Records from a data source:
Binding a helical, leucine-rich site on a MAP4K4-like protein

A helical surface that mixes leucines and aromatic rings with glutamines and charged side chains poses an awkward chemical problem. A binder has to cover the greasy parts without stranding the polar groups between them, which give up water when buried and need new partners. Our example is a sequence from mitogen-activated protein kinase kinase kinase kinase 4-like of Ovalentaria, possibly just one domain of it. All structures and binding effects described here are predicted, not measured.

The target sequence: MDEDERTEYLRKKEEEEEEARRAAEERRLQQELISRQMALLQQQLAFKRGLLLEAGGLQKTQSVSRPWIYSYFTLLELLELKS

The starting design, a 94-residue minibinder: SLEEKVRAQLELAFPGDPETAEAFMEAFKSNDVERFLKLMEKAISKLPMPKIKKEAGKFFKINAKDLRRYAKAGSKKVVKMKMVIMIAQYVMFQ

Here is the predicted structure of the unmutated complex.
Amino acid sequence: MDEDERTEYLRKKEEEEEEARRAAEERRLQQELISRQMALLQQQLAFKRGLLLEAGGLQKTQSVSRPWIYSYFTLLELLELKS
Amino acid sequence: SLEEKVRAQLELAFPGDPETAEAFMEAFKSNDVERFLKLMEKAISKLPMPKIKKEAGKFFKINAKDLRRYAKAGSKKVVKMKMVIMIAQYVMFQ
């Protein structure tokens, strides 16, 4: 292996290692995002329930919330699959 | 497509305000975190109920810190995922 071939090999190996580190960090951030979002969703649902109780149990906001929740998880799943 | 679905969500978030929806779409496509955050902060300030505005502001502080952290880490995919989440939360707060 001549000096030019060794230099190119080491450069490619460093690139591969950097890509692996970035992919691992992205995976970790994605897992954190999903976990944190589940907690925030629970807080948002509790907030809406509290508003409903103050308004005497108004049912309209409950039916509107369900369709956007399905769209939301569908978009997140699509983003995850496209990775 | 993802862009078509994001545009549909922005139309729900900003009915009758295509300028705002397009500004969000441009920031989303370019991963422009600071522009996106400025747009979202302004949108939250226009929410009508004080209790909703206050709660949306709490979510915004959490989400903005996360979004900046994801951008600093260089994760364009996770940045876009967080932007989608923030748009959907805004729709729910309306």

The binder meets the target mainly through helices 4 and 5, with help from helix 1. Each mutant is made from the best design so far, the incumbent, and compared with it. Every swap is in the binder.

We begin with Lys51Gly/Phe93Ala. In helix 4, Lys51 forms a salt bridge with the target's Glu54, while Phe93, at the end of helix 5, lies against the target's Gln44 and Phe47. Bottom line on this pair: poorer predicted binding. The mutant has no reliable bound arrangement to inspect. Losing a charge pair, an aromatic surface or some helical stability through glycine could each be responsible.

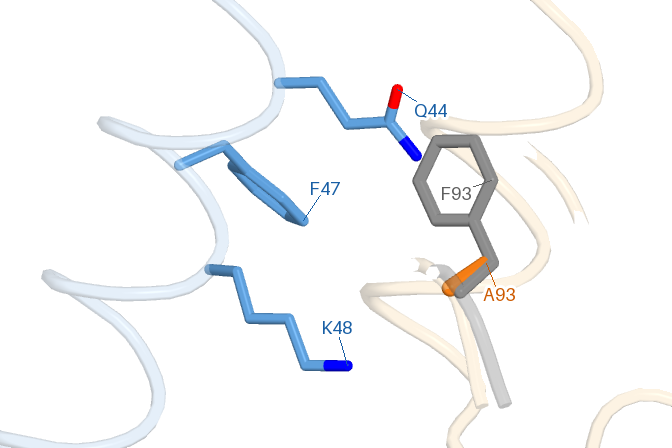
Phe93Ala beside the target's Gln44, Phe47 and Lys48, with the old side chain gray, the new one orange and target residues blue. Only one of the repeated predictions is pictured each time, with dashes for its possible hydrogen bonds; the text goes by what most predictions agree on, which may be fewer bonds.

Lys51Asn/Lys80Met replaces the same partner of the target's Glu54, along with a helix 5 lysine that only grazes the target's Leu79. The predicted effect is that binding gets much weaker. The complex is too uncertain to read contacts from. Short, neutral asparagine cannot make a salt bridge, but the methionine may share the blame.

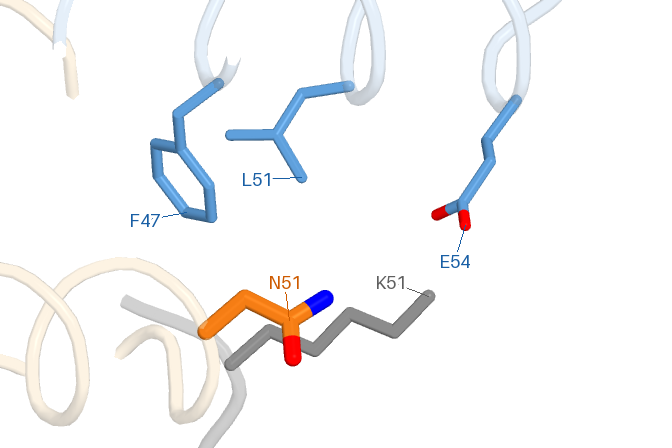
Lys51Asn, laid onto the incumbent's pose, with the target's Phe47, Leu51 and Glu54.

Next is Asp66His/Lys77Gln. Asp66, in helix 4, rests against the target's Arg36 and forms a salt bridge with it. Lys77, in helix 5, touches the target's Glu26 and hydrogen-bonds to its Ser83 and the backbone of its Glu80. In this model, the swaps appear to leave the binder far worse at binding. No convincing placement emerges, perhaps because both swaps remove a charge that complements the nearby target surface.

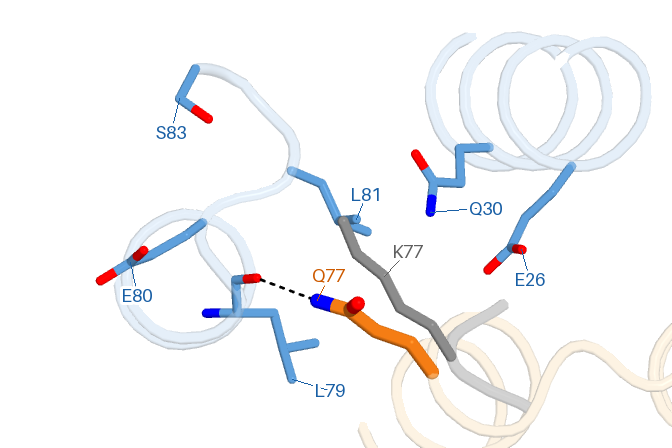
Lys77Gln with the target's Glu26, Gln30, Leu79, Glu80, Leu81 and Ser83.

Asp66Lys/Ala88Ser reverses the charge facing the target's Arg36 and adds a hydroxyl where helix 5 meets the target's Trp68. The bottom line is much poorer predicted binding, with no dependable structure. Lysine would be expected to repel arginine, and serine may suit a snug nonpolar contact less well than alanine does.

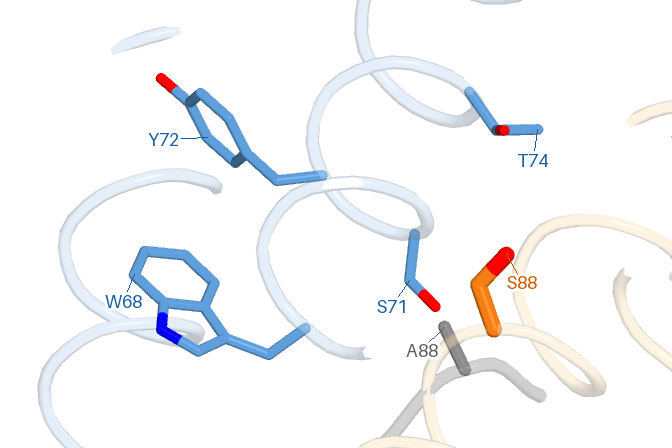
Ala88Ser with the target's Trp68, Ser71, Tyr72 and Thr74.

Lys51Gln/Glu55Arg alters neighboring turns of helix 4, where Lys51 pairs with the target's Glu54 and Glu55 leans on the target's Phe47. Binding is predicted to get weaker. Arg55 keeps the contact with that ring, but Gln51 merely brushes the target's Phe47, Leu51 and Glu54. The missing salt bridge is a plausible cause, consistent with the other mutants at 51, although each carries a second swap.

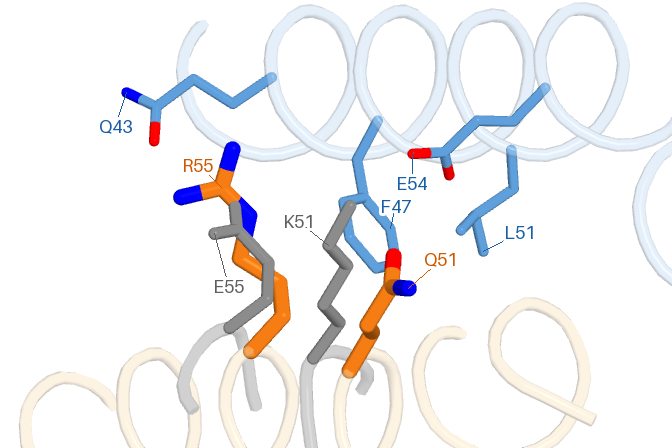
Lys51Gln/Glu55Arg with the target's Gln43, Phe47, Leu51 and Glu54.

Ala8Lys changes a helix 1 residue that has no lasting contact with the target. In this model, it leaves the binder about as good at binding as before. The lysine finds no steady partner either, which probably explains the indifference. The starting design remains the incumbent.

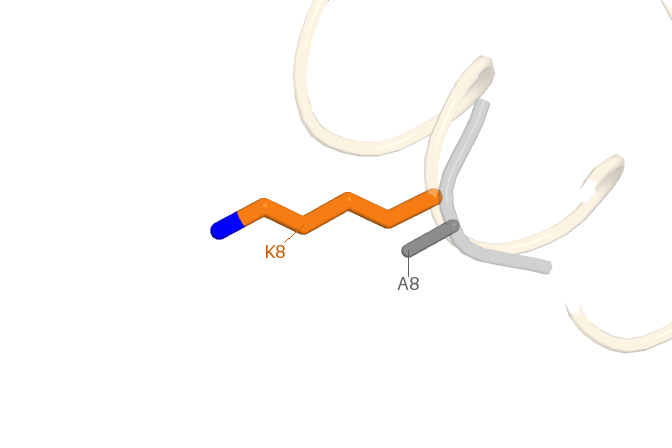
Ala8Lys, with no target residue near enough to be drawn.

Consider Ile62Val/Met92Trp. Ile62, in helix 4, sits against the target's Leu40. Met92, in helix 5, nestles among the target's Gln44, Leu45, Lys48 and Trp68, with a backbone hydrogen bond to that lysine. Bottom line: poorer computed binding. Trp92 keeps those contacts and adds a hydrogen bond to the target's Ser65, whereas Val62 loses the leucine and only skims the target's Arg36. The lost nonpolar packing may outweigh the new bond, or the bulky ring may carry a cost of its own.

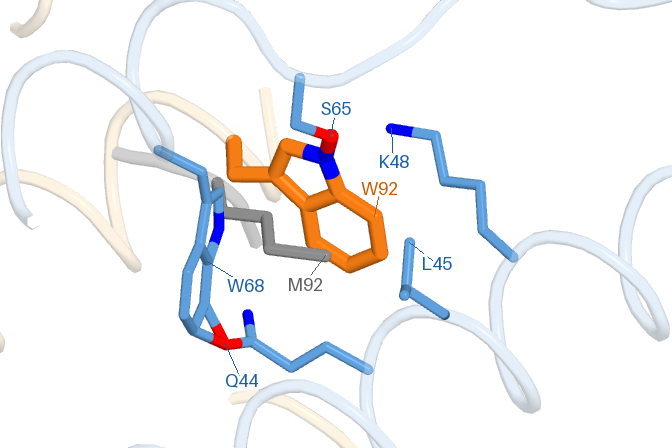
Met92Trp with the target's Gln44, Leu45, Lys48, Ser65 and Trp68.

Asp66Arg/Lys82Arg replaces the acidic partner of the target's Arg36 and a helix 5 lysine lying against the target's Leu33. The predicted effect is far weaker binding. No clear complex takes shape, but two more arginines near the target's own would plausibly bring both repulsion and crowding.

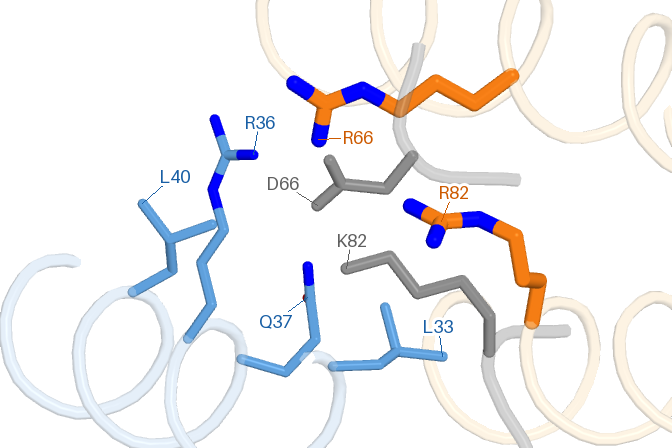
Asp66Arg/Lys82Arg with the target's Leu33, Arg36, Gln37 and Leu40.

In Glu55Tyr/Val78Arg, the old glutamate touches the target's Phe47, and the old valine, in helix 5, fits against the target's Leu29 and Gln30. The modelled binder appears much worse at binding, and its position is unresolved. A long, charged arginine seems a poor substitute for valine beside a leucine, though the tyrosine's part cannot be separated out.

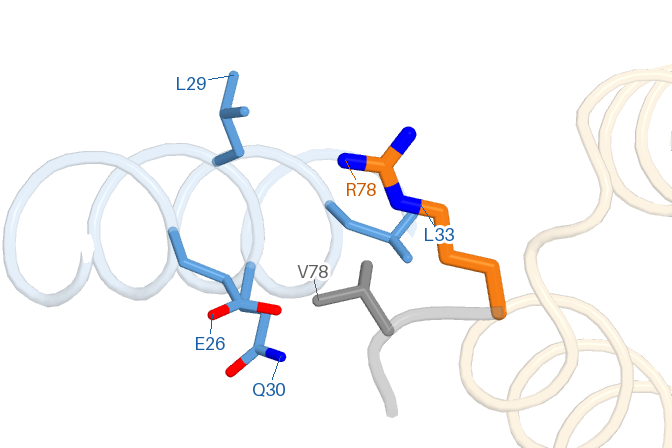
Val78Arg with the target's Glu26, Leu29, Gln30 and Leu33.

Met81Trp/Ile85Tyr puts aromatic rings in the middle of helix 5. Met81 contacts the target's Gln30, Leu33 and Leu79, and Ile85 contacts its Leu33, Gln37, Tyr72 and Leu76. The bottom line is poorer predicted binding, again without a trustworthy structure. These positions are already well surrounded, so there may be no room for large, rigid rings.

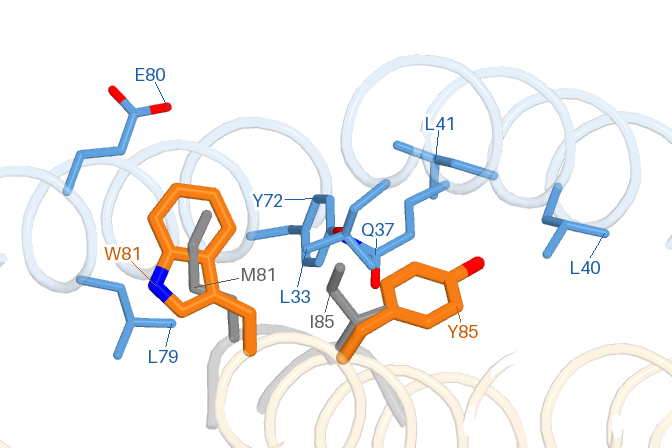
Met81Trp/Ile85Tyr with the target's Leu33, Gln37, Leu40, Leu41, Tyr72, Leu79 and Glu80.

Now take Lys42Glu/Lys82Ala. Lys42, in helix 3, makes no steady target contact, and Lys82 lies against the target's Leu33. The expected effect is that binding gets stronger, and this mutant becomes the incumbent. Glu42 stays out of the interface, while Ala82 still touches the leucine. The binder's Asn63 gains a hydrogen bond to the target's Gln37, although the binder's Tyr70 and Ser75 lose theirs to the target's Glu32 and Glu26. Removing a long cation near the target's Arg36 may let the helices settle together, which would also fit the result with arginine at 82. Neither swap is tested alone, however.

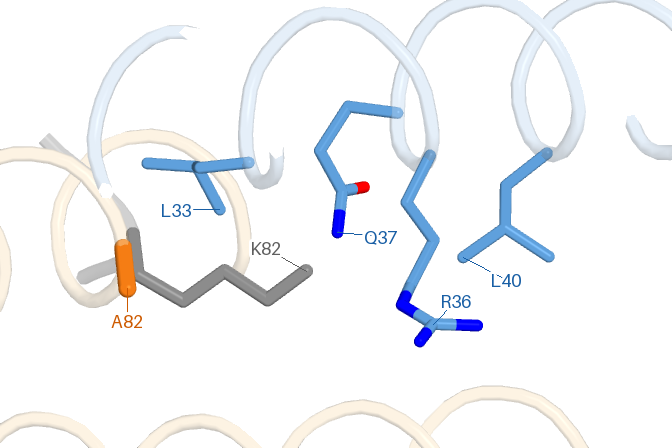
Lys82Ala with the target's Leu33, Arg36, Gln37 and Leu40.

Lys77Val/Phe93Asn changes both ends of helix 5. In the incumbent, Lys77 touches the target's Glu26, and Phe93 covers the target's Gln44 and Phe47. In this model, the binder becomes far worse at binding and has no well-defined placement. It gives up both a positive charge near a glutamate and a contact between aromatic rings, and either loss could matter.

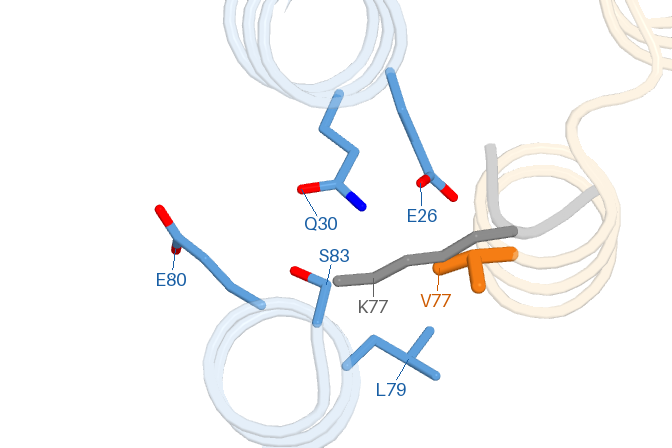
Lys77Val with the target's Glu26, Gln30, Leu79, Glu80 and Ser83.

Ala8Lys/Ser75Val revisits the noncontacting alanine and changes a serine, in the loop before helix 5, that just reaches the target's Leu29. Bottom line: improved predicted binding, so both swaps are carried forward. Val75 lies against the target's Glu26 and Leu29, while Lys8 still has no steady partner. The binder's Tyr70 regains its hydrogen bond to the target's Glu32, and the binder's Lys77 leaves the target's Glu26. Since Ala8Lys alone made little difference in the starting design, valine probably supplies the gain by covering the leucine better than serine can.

### EXERCISE AIM:
Start at the first line of the entries above. Set down each line exactly through the one with "A helical surface", and stop there.

### ANSWER TO THIS PROBLEM:
Binding a helical, leucine-rich site on a MAP4K4-like protein

A helical surface that mixes leucines and aromatic rings with glutamines and charged side chains poses an awkward chemical problem. A binder has to cover the greasy parts without stranding the polar groups between them, which give up water when buried and need new partners. Our example is a sequence from mitogen-activated protein kinase kinase kinase kinase 4-like of Ovalentaria, possibly just one domain of it. All structures and binding effects described here are predicted, not measured.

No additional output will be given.